最初はおそるおそる聞いた。「現金使える?」 すると返ってくるのは 「もっちろん!」 。 5年前は「お釣りがないから現金ダメ」と言われることもあったが、今回は大手スーパーからコンビニ、果ては自由市場にいたるまで、現金OKである。
電子決済は もちろんOK。しかも 海外のクレジットカードでも 紐づけできるようになっていて、日本で使えなかったアリペイも、面白いように使用可と化した。しかも感度抜群で、レジに近づいた途端、ピッと音がして支払いが終わる。

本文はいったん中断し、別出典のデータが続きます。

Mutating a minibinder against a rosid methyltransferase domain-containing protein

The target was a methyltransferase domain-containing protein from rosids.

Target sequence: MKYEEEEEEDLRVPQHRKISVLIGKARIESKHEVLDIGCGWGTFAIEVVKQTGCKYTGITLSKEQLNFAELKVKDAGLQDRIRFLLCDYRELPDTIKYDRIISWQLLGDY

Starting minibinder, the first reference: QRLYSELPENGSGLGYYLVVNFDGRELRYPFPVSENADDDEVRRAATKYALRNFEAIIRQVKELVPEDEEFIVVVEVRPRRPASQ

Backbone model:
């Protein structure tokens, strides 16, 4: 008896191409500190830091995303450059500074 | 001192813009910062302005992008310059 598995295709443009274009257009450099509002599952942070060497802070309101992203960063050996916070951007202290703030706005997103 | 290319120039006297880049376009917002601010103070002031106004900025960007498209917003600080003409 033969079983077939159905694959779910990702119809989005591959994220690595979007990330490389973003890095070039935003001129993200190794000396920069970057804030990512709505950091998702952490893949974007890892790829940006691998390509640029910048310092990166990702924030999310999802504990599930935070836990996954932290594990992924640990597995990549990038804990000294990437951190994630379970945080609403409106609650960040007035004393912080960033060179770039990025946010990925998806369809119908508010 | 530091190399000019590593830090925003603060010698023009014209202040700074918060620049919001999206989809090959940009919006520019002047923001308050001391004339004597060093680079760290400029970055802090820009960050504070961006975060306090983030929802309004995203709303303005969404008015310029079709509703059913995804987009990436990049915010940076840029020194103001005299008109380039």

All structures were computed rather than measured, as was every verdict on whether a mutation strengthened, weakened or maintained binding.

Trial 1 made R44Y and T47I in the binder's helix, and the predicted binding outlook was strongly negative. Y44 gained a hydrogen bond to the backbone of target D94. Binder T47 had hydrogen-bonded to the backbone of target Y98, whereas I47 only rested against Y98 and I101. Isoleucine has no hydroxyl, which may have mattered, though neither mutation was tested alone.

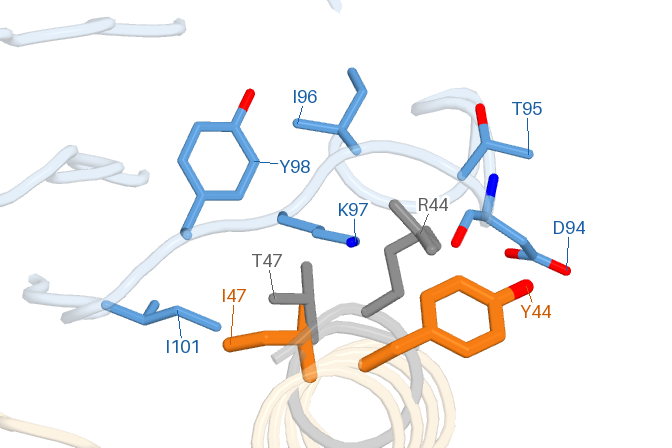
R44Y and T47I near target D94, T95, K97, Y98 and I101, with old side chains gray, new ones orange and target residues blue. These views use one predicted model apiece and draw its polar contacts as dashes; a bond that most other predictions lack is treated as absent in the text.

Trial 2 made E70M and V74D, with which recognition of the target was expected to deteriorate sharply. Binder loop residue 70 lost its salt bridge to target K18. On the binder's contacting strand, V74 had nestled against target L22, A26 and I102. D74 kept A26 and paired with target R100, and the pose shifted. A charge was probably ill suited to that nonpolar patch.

地下鉄はもっと驚いた。外国人は券売機で切符は買えないが、タッチ決済のクレジットカードがあれば、改札機でタッチすればそのまま乗れる。私は6年前の交通カード(一卡通)をちょっと操作してもらったら、そのまま使えた。なんと60元も残っていたので、北京滞在の一週間、私の交通費はこれでまかなえた。
タクシーも進化している。
配車アプリを使うのが一番だが、百度地図のような地図アプリからでもタクシーは呼べる。その際、高級車から一般車まで、好みの値段や車種を選べるので流しのタクシーを使うより便利である。
食問題も予想外だった。
日本円で一食500円以内で食べられる 「貧乏人定食」 もあれば、ひとりの消費額が千元以上の高級レストランもある。「貧乏人定食」、名前は怖いが、その実安くて美味しいので、私は10年前から愛用していた。「千元レストラン」 は数は減っているけれど、それでも人気で、消費者は自分のニーズに合わせて選ぶことができる。
渋滞を避けるために自転車で移動したときのこと。
北京の六月は すでに真夏で、強い陽射しにクラクラしていたら、 街の警護をしていた 特別警察のお兄さんが手招きをする。職質か?と緊張したら、とんでもない、自分たちの日よけテントに招き入れてくれたのである。 30年間で 初めての経験である。

提供:青樹明子

シェアサイクル
撮影:青樹明子
SNS管理だけは、失敗した。日本で物理SIM(スマホに挿して使うカード型のSIM)やe-SIM(スマートフォンに内蔵された本体一体型のSIM)を購入したが、成功したとは言えず、飛行機の事前チェックインにも少々苦労した。
北京滞在はこれまでと比べて短期間だったが、中国で今何がホットな話題かも知り、EC大手京東集団が経営するスーパーでは、高品質で低価格という品物も目にしたし、スイカもマンゴも堪能できた。今年の夏は、もうスイカを買わなくてすむ。何よりも「ビジネスで2億円失った」という友人が、「でも大丈夫」と笑って言う姿から、中国人の強さを感じることができた。
いずれにしても、5年ぶりの北京は、会いたい人に会い、食べたいものを食べ、街で何が起きているかを実感し、人々の興味は何に向いていたのかを知る旅となった。
無論これは表面上の問題かもしれない。中国経済、社会、そして日中関係の諸問題はもっと深いところにある。
それでも相互理解の大元は「交流」にある。 実際自分の目で見て、社会を感じ、人に触れてみて、はじめてわかることはたくさんある。交流が断たれた5年の間に、日中関係がどうなったかを考えると、人的交流の大切さが、改めて感じられる。